Easy and Offline Connection to your Raspberry Pi

Getting a Raspberry Pi online is really easy if you have an HDMI monitor, keyboard, and mouse.

Subsequently getting an SSH connection to your pi is easy if you have a home router with internet access that you’re both (your PC and your pi) connected to.

But let’s say you’re on an airplane and you pull your Raspberry Pi out of its box and you want to get set up. We call that provisioning. How would you do that?

I’ll propose my method.

First, you need to plug your pi into your PC using an ethernet cable. If you’re a technologist of old like I am, you may be rummaging through your stash for a crossover cable at this point. It turns out that’s not necessary though. I was pretty interested to discover that modern networking hardware has auto-detection that is able to determine that you have a network adapter plugged directly into another network adapter and crosses it over for you. This means I only have to carry one ethernet cable in my go bag. Nice.

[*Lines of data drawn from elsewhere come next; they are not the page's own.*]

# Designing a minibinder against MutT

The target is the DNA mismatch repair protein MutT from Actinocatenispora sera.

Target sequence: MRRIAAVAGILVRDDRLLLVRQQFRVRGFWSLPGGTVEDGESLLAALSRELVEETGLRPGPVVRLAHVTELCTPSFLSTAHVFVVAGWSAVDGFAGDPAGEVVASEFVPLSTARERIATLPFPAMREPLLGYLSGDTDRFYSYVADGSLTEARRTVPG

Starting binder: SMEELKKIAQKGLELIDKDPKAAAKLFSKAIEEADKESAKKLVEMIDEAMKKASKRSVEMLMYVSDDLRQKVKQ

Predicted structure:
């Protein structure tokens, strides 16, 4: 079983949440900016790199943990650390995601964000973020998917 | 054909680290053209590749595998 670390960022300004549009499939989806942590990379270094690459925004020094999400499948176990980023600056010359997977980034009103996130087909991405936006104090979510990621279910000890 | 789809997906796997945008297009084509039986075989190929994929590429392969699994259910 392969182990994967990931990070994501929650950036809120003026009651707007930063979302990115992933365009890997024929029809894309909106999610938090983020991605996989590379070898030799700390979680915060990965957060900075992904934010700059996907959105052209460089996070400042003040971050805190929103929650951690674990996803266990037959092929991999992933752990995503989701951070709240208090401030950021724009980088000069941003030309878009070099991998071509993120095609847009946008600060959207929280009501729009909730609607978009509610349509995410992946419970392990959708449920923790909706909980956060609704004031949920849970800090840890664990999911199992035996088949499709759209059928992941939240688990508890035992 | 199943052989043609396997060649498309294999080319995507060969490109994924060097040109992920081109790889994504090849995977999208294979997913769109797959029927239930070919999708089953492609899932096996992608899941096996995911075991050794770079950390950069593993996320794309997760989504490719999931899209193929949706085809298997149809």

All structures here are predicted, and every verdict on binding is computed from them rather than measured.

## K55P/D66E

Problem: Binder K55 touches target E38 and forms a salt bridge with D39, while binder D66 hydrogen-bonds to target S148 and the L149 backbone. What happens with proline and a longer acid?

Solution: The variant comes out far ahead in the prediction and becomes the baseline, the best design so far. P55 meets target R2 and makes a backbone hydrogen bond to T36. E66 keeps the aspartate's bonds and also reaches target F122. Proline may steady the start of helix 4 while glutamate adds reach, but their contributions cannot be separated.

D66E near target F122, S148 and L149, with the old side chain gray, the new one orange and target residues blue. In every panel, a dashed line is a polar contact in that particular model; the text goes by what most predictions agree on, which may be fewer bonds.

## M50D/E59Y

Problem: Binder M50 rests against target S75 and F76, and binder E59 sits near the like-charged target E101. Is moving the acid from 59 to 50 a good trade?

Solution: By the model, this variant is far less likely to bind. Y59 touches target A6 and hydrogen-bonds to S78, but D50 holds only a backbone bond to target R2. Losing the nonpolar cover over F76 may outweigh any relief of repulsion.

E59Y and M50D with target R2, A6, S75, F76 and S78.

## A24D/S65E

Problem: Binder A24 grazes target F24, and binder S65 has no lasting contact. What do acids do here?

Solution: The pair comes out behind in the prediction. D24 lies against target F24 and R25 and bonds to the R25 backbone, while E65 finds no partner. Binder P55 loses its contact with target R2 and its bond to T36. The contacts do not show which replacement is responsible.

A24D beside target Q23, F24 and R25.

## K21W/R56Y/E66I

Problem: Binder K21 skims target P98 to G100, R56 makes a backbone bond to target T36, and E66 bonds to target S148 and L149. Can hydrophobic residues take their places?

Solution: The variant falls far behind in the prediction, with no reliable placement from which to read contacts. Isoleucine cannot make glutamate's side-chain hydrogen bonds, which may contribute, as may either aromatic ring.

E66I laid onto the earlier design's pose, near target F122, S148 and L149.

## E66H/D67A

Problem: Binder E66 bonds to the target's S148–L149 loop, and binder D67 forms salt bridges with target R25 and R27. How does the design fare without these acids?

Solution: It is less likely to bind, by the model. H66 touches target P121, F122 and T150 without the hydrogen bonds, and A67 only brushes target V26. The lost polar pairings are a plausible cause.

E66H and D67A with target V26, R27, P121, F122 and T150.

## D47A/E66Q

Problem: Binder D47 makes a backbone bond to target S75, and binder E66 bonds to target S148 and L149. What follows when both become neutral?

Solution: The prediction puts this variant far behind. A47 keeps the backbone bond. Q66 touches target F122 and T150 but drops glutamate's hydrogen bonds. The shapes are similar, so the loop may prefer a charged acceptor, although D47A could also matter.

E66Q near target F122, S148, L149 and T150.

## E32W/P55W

If you put a new OS image on your pi and boot it up, it already detects and supports the ethernet NIC, so it should get connected and get an IP automatically.

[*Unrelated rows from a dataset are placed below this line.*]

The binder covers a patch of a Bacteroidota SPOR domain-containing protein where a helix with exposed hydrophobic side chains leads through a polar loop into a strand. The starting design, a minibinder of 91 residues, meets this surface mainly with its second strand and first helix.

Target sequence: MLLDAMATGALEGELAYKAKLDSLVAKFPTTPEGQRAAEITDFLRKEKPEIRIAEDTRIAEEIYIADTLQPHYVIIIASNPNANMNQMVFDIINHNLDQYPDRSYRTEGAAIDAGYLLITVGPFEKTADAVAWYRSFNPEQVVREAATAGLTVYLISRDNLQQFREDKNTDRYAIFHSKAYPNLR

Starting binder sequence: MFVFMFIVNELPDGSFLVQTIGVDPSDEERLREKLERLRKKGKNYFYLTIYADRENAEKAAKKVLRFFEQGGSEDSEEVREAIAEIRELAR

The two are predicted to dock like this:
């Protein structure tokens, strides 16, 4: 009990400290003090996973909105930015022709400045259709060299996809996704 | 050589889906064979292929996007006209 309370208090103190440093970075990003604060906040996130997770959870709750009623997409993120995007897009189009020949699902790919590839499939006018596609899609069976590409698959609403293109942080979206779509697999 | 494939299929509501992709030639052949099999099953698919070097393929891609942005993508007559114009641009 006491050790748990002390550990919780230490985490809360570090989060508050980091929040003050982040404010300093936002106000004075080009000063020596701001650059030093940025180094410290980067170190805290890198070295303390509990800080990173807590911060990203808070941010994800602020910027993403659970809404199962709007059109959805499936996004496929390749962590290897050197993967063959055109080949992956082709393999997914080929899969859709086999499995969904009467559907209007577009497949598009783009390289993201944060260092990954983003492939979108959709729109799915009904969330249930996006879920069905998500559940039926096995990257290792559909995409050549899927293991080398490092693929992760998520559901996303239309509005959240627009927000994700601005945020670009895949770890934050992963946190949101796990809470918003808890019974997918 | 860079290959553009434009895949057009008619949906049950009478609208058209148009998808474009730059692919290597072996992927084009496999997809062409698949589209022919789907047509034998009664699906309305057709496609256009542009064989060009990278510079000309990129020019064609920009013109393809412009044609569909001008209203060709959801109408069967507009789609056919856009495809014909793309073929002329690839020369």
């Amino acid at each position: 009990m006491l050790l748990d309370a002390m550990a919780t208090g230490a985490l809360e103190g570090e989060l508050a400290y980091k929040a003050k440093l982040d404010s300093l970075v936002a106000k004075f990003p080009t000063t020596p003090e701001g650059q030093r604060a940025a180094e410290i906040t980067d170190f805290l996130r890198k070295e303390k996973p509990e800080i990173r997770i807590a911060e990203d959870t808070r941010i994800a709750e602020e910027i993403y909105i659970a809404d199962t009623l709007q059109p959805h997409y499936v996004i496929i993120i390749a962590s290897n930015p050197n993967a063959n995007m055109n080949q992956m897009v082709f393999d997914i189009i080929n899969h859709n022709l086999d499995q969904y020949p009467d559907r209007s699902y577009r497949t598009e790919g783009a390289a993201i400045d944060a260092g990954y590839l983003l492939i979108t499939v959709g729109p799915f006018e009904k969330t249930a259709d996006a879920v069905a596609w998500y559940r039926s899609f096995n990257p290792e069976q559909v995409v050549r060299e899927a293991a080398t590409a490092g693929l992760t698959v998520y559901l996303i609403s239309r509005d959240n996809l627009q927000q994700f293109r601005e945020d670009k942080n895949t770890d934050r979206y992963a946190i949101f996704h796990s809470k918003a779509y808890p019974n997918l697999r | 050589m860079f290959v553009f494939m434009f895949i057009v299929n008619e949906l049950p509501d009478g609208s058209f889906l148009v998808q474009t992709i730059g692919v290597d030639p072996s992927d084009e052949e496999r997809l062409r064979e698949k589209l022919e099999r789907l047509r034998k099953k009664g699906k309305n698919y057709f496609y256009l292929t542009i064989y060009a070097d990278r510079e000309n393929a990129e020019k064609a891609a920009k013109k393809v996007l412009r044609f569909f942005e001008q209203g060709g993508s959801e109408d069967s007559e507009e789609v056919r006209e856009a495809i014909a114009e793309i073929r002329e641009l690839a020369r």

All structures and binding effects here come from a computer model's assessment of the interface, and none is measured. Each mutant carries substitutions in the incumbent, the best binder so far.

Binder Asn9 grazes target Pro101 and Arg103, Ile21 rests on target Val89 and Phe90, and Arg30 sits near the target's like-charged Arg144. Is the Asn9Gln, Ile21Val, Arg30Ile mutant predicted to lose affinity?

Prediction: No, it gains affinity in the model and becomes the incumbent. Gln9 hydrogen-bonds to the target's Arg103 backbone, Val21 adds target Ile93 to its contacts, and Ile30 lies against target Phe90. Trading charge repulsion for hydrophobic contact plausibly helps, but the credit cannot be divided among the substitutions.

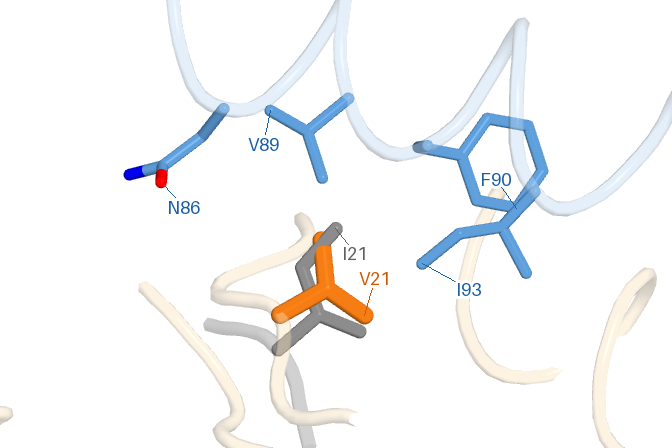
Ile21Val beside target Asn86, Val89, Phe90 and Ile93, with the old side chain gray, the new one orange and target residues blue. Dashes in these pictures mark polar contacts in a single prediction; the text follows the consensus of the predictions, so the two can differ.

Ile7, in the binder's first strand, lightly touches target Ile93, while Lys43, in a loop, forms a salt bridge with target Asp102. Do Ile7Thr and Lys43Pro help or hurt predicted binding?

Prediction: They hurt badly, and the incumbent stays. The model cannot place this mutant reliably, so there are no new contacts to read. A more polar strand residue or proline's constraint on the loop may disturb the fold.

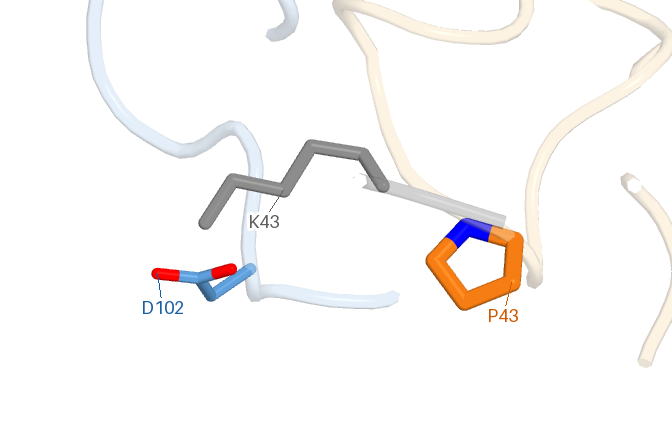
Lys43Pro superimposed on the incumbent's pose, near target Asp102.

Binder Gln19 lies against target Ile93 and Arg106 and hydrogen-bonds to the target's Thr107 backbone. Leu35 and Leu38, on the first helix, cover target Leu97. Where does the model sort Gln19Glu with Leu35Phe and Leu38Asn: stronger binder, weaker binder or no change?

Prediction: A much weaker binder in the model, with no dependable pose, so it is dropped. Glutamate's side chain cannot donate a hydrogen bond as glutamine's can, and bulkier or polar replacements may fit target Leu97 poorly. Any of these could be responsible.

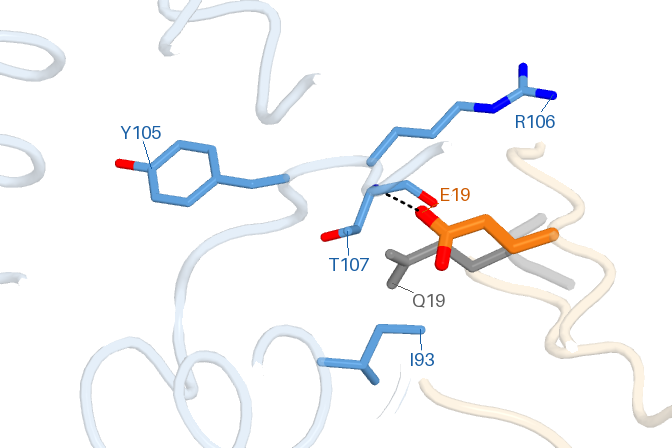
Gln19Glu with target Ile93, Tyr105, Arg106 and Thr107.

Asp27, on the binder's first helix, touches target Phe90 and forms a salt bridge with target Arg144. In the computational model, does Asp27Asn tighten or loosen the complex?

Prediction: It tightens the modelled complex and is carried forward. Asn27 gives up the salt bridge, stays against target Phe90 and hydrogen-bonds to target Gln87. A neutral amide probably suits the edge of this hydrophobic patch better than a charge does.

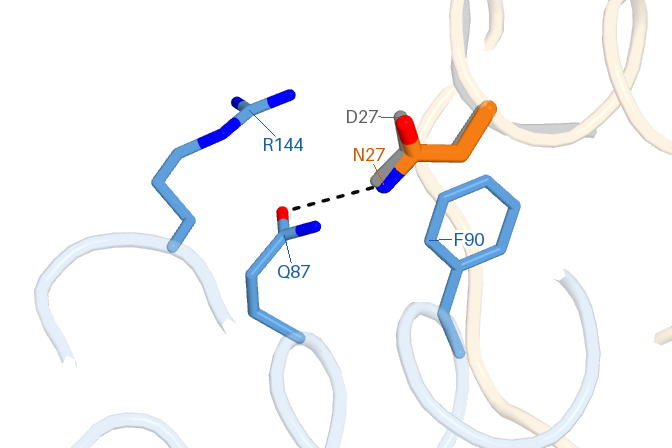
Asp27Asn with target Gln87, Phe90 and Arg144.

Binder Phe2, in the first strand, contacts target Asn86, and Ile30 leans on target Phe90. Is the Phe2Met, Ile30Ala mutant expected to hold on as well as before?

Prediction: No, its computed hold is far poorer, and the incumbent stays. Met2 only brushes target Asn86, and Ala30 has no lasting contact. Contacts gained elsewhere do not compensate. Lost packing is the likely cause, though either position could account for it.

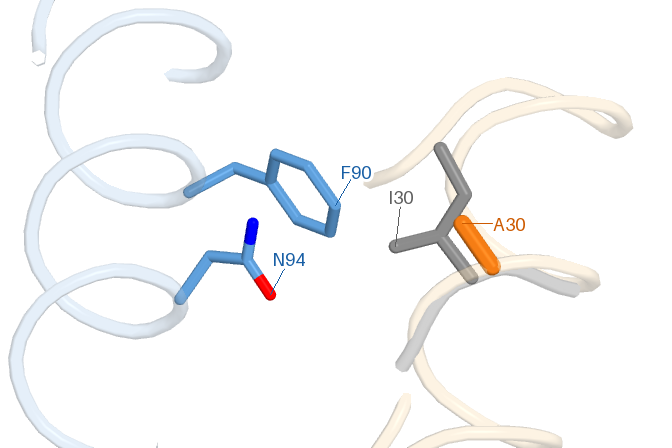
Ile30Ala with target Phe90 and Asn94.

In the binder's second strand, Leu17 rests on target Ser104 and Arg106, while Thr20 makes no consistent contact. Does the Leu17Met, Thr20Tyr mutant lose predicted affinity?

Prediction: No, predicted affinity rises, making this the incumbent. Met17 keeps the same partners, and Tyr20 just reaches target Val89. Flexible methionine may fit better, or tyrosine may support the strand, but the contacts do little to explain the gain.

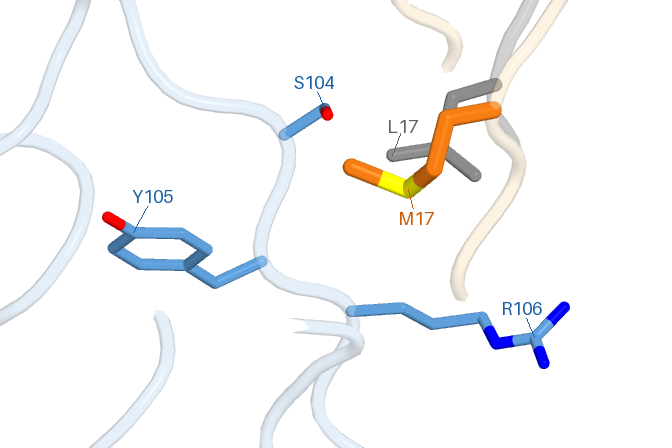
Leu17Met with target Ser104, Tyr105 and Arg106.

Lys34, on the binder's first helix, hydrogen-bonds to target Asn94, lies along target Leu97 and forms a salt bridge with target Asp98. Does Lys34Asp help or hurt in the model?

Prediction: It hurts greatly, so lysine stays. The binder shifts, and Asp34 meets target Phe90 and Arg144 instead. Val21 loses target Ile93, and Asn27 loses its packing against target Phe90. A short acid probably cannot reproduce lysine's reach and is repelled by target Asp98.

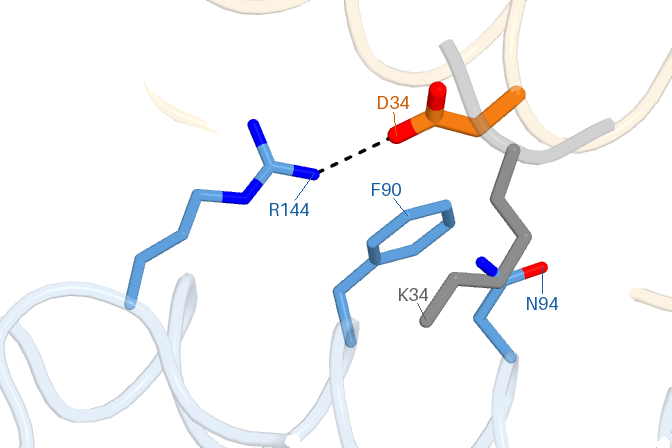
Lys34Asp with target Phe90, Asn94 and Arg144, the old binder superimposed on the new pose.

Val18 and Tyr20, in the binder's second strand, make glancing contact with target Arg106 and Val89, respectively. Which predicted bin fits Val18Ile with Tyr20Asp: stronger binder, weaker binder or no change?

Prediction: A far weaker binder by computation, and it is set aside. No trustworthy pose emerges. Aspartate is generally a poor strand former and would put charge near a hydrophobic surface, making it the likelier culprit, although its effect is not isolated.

Here comes the seemingly difficult part. How do you determine what the IP address of your pi is if you don’t have a screen?

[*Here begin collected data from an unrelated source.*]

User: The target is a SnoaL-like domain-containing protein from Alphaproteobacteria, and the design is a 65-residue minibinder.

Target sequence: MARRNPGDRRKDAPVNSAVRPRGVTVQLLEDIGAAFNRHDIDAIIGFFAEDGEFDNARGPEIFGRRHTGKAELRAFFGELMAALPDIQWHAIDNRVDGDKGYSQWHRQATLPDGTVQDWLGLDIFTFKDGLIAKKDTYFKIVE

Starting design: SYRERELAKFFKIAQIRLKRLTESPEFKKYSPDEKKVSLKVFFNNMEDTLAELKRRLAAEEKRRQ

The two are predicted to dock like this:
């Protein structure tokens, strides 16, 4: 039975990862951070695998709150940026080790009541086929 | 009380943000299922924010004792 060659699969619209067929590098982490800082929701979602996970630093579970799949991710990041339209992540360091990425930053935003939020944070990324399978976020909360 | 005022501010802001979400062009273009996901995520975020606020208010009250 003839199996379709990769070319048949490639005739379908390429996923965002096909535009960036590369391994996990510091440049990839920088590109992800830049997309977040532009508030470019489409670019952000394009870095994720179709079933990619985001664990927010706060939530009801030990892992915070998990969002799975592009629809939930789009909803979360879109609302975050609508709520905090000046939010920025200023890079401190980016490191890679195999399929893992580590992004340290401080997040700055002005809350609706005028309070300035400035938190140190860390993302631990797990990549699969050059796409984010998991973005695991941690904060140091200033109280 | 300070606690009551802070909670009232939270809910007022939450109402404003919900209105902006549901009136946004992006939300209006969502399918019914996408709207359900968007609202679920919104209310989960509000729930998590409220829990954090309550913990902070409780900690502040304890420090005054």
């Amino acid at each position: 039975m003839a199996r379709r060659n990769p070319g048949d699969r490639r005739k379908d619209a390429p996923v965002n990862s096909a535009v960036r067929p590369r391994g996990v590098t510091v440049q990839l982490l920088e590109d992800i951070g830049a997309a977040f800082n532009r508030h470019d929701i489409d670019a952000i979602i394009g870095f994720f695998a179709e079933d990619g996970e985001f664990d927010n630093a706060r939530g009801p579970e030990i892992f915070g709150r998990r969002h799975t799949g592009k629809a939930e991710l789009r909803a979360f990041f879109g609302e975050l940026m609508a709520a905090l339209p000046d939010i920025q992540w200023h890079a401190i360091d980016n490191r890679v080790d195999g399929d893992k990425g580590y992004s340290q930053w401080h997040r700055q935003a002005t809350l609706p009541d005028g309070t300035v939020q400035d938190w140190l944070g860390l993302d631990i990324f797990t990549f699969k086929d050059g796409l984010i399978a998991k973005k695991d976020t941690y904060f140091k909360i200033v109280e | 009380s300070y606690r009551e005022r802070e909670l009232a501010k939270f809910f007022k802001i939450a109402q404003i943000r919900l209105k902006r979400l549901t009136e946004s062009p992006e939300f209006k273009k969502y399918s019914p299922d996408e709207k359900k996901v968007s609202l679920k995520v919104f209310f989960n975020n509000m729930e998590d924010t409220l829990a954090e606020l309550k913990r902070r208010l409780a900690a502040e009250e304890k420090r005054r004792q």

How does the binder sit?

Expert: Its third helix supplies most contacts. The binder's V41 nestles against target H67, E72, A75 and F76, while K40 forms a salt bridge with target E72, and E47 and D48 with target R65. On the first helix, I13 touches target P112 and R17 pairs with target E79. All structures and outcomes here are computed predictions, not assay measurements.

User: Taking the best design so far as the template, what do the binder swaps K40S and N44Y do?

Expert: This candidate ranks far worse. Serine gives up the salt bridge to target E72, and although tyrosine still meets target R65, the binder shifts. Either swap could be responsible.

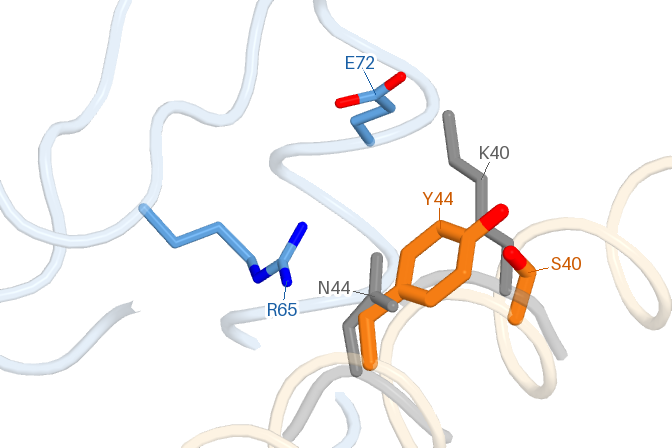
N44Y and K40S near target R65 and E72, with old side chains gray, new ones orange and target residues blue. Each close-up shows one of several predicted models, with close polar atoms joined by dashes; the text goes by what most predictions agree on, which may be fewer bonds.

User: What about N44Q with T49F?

The great thing is that the pi will tell you if you know how to listen.

The means by which you listen is called mDNS. mDNS (Multicast DNS) resolves host names to IP addresses within small networks that do not have a local name server. You may also hear mDNS called zero configuration and Apple implemented it and felt compelled (as they tend to) to rename it - they call it Bonjour.

This service is included by default on the Raspberry Pi’s base build of Raspbian, and what it means is that out of the box, the pi is broadcasting its IP address.

To access it, however, you also need mDNS installed on your system. The easiest way I am aware of to do this is to download and install Apple’s Bonjour Print Services for Windows. I’m not certain, but I believe if you have a Mac this service is already there.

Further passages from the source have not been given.